**INPUT FOR THIS TASK:**

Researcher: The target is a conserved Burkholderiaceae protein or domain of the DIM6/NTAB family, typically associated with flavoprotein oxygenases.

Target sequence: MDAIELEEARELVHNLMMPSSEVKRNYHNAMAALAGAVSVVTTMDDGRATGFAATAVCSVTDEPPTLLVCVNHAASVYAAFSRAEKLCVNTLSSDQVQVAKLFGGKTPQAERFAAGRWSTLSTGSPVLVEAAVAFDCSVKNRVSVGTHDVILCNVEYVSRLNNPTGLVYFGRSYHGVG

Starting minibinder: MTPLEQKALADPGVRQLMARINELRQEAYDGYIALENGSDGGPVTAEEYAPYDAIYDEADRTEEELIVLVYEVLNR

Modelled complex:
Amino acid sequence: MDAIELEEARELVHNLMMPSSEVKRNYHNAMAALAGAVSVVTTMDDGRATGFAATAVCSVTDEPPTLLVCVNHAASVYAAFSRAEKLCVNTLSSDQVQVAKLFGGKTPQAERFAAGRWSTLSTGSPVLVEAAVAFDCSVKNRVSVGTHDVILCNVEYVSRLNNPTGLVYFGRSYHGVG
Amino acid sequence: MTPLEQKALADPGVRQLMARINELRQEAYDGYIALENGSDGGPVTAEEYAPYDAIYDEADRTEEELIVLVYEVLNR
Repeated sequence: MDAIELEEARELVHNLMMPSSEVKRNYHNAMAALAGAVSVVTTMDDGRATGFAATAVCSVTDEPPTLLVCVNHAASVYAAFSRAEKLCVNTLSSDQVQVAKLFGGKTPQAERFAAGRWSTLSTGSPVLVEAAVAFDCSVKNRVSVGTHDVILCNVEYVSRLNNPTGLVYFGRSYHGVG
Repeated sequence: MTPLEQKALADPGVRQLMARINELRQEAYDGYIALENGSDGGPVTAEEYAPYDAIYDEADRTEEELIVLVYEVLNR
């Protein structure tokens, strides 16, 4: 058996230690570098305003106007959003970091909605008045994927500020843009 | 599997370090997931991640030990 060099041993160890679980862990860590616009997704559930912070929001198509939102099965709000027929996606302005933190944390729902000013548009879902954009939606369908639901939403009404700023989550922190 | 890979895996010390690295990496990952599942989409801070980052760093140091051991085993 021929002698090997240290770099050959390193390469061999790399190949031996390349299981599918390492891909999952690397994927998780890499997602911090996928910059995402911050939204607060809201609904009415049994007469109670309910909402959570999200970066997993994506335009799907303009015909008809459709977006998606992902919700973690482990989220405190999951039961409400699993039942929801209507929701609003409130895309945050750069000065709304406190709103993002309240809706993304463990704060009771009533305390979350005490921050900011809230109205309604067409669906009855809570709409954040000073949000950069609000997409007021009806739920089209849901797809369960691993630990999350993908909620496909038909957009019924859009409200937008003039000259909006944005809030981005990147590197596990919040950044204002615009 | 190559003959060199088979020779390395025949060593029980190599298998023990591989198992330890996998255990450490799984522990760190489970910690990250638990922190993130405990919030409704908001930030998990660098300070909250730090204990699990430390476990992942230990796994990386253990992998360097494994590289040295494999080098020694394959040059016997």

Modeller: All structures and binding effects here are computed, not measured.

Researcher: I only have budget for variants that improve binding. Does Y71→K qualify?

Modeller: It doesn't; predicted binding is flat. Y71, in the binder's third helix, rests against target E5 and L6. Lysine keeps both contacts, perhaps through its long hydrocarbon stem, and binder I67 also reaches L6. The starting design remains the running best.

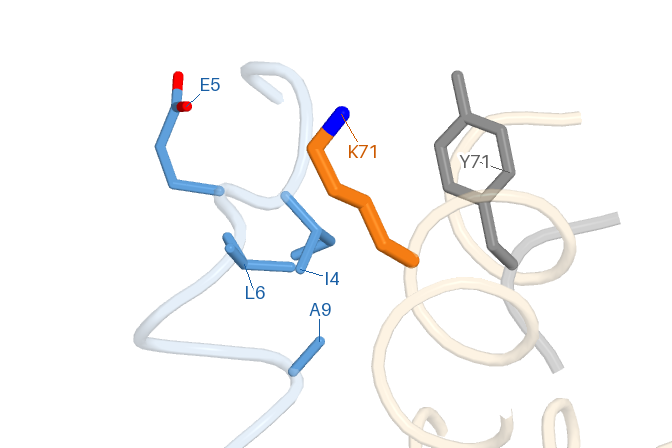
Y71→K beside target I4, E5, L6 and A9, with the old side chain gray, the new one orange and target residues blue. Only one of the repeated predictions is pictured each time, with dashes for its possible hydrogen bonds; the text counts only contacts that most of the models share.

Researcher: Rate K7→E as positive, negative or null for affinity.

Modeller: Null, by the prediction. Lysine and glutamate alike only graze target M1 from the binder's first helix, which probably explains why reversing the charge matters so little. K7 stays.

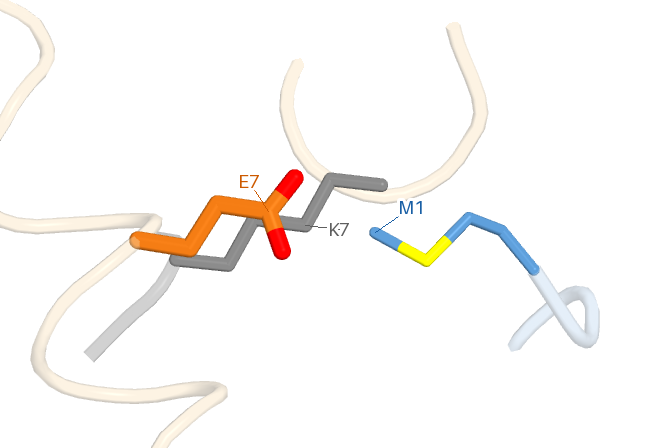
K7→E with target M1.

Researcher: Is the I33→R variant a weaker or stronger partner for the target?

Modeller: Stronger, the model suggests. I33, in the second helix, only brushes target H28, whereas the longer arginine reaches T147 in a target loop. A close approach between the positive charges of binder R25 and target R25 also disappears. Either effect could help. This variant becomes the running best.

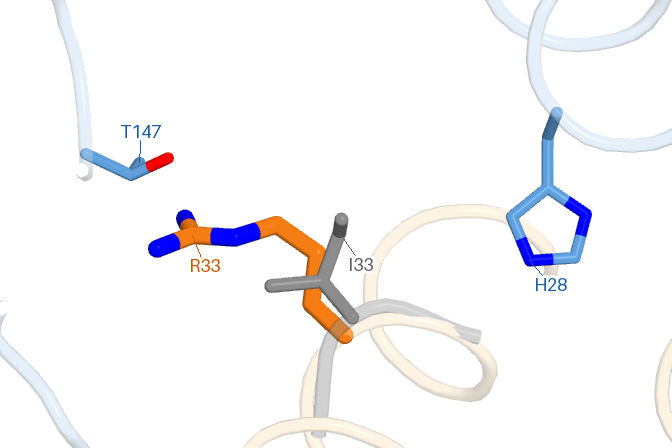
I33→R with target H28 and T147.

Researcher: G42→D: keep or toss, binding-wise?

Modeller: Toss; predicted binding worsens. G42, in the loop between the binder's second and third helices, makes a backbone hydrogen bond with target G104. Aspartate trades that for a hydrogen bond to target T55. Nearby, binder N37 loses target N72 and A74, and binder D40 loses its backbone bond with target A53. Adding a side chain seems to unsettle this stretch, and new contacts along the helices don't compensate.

**TASK TO CARRY OUT:** Using the data above, print every line exactly, omitting pictures.

**ANSWER TO THIS PROBLEM:**
Researcher: The target is a conserved Burkholderiaceae protein or domain of the DIM6/NTAB family, typically associated with flavoprotein oxygenases.

Target sequence: MDAIELEEARELVHNLMMPSSEVKRNYHNAMAALAGAVSVVTTMDDGRATGFAATAVCSVTDEPPTLLVCVNHAASVYAAFSRAEKLCVNTLSSDQVQVAKLFGGKTPQAERFAAGRWSTLSTGSPVLVEAAVAFDCSVKNRVSVGTHDVILCNVEYVSRLNNPTGLVYFGRSYHGVG

Starting minibinder: MTPLEQKALADPGVRQLMARINELRQEAYDGYIALENGSDGGPVTAEEYAPYDAIYDEADRTEEELIVLVYEVLNR

Modelled complex:
Amino acid sequence: MDAIELEEARELVHNLMMPSSEVKRNYHNAMAALAGAVSVVTTMDDGRATGFAATAVCSVTDEPPTLLVCVNHAASVYAAFSRAEKLCVNTLSSDQVQVAKLFGGKTPQAERFAAGRWSTLSTGSPVLVEAAVAFDCSVKNRVSVGTHDVILCNVEYVSRLNNPTGLVYFGRSYHGVG
Amino acid sequence: MTPLEQKALADPGVRQLMARINELRQEAYDGYIALENGSDGGPVTAEEYAPYDAIYDEADRTEEELIVLVYEVLNR
Repeated sequence: MDAIELEEARELVHNLMMPSSEVKRNYHNAMAALAGAVSVVTTMDDGRATGFAATAVCSVTDEPPTLLVCVNHAASVYAAFSRAEKLCVNTLSSDQVQVAKLFGGKTPQAERFAAGRWSTLSTGSPVLVEAAVAFDCSVKNRVSVGTHDVILCNVEYVSRLNNPTGLVYFGRSYHGVG
Repeated sequence: MTPLEQKALADPGVRQLMARINELRQEAYDGYIALENGSDGGPVTAEEYAPYDAIYDEADRTEEELIVLVYEVLNR
């Protein structure tokens, strides 16, 4: 058996230690570098305003106007959003970091909605008045994927500020843009 | 599997370090997931991640030990 060099041993160890679980862990860590616009997704559930912070929001198509939102099965709000027929996606302005933190944390729902000013548009879902954009939606369908639901939403009404700023989550922190 | 890979895996010390690295990496990952599942989409801070980052760093140091051991085993 021929002698090997240290770099050959390193390469061999790399190949031996390349299981599918390492891909999952690397994927998780890499997602911090996928910059995402911050939204607060809201609904009415049994007469109670309910909402959570999200970066997993994506335009799907303009015909008809459709977006998606992902919700973690482990989220405190999951039961409400699993039942929801209507929701609003409130895309945050750069000065709304406190709103993002309240809706993304463990704060009771009533305390979350005490921050900011809230109205309604067409669906009855809570709409954040000073949000950069609000997409007021009806739920089209849901797809369960691993630990999350993908909620496909038909957009019924859009409200937008003039000259909006944005809030981005990147590197596990919040950044204002615009 | 190559003959060199088979020779390395025949060593029980190599298998023990591989198992330890996998255990450490799984522990760190489970910690990250638990922190993130405990919030409704908001930030998990660098300070909250730090204990699990430390476990992942230990796994990386253990992998360097494994590289040295494999080098020694394959040059016997």

Modeller: All structures and binding effects here are computed, not measured.

Researcher: I only have budget for variants that improve binding. Does Y71→K qualify?

Modeller: It doesn't; predicted binding is flat. Y71, in the binder's third helix, rests against target E5 and L6. Lysine keeps both contacts, perhaps through its long hydrocarbon stem, and binder I67 also reaches L6. The starting design remains the running best.

Y71→K beside target I4, E5, L6 and A9, with the old side chain gray, the new one orange and target residues blue. Only one of the repeated predictions is pictured each time, with dashes for its possible hydrogen bonds; the text counts only contacts that most of the models share.

Researcher: Rate K7→E as positive, negative or null for affinity.

Modeller: Null, by the prediction. Lysine and glutamate alike only graze target M1 from the binder's first helix, which probably explains why reversing the charge matters so little. K7 stays.

K7→E with target M1.

Researcher: Is the I33→R variant a weaker or stronger partner for the target?

Modeller: Stronger, the model suggests. I33, in the second helix, only brushes target H28, whereas the longer arginine reaches T147 in a target loop. A close approach between the positive charges of binder R25 and target R25 also disappears. Either effect could help. This variant becomes the running best.

I33→R with target H28 and T147.

Researcher: G42→D: keep or toss, binding-wise?

Modeller: Toss; predicted binding worsens. G42, in the loop between the binder's second and third helices, makes a backbone hydrogen bond with target G104. Aspartate trades that for a hydrogen bond to target T55. Nearby, binder N37 loses target N72 and A74, and binder D40 loses its backbone bond with target A53. Adding a side chain seems to unsettle this stretch, and new contacts along the helices don't compensate.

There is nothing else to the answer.